**WHAT IS NEEDED:** For each line below that contains the word "nanobody", make a copy.

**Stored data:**
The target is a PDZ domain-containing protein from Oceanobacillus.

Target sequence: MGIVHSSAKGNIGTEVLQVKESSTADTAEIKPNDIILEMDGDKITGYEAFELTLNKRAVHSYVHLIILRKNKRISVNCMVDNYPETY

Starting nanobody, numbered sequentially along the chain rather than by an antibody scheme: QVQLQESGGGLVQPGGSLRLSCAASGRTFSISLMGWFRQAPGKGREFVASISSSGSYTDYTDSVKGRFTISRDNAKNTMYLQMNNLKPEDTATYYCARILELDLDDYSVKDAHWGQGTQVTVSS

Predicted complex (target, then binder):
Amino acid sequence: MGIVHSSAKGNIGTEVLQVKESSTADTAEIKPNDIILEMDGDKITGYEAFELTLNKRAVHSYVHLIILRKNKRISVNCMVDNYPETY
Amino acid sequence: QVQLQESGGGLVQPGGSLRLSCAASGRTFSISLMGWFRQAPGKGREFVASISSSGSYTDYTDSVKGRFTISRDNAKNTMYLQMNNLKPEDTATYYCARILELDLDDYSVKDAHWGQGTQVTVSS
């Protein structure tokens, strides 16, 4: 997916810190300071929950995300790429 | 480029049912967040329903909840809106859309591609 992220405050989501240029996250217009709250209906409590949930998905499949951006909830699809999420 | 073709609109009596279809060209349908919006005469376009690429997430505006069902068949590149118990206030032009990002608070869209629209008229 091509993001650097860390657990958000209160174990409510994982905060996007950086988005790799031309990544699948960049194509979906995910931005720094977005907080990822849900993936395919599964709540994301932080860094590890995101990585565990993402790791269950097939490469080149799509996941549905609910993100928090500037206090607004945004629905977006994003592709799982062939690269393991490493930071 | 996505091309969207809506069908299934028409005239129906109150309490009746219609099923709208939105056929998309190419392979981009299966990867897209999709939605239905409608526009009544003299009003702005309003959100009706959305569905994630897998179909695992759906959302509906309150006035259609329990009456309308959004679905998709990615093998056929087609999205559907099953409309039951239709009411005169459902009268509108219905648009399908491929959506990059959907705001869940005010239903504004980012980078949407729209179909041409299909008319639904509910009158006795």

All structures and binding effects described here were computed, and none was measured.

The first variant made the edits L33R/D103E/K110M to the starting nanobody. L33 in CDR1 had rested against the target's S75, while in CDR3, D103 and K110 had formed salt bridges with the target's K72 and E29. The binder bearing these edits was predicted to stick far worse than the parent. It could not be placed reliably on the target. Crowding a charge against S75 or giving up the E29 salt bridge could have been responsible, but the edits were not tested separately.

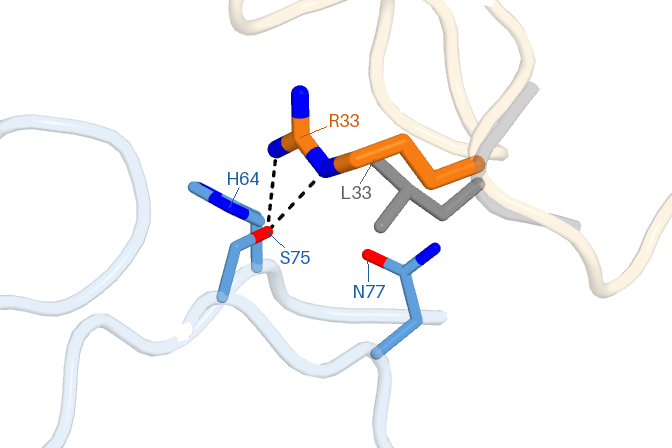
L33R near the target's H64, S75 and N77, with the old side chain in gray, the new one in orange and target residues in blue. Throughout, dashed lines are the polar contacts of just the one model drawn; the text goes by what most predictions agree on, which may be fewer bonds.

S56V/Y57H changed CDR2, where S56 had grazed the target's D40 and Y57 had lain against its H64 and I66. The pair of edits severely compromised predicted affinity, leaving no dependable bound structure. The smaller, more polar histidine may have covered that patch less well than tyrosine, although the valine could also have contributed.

**RESPONSE TO THE EXERCISE:**
Starting nanobody, numbered sequentially along the chain rather than by an antibody scheme: QVQLQESGGGLVQPGGSLRLSCAASGRTFSISLMGWFRQAPGKGREFVASISSSGSYTDYTDSVKGRFTISRDNAKNTMYLQMNNLKPEDTATYYCARILELDLDDYSVKDAHWGQGTQVTVSS
The first variant made the edits L33R/D103E/K110M to the starting nanobody. L33 in CDR1 had rested against the target's S75, while in CDR3, D103 and K110 had formed salt bridges with the target's K72 and E29. The binder bearing these edits was predicted to stick far worse than the parent. It could not be placed reliably on the target. Crowding a charge against S75 or giving up the E29 salt bridge could have been responsible, but the edits were not tested separately.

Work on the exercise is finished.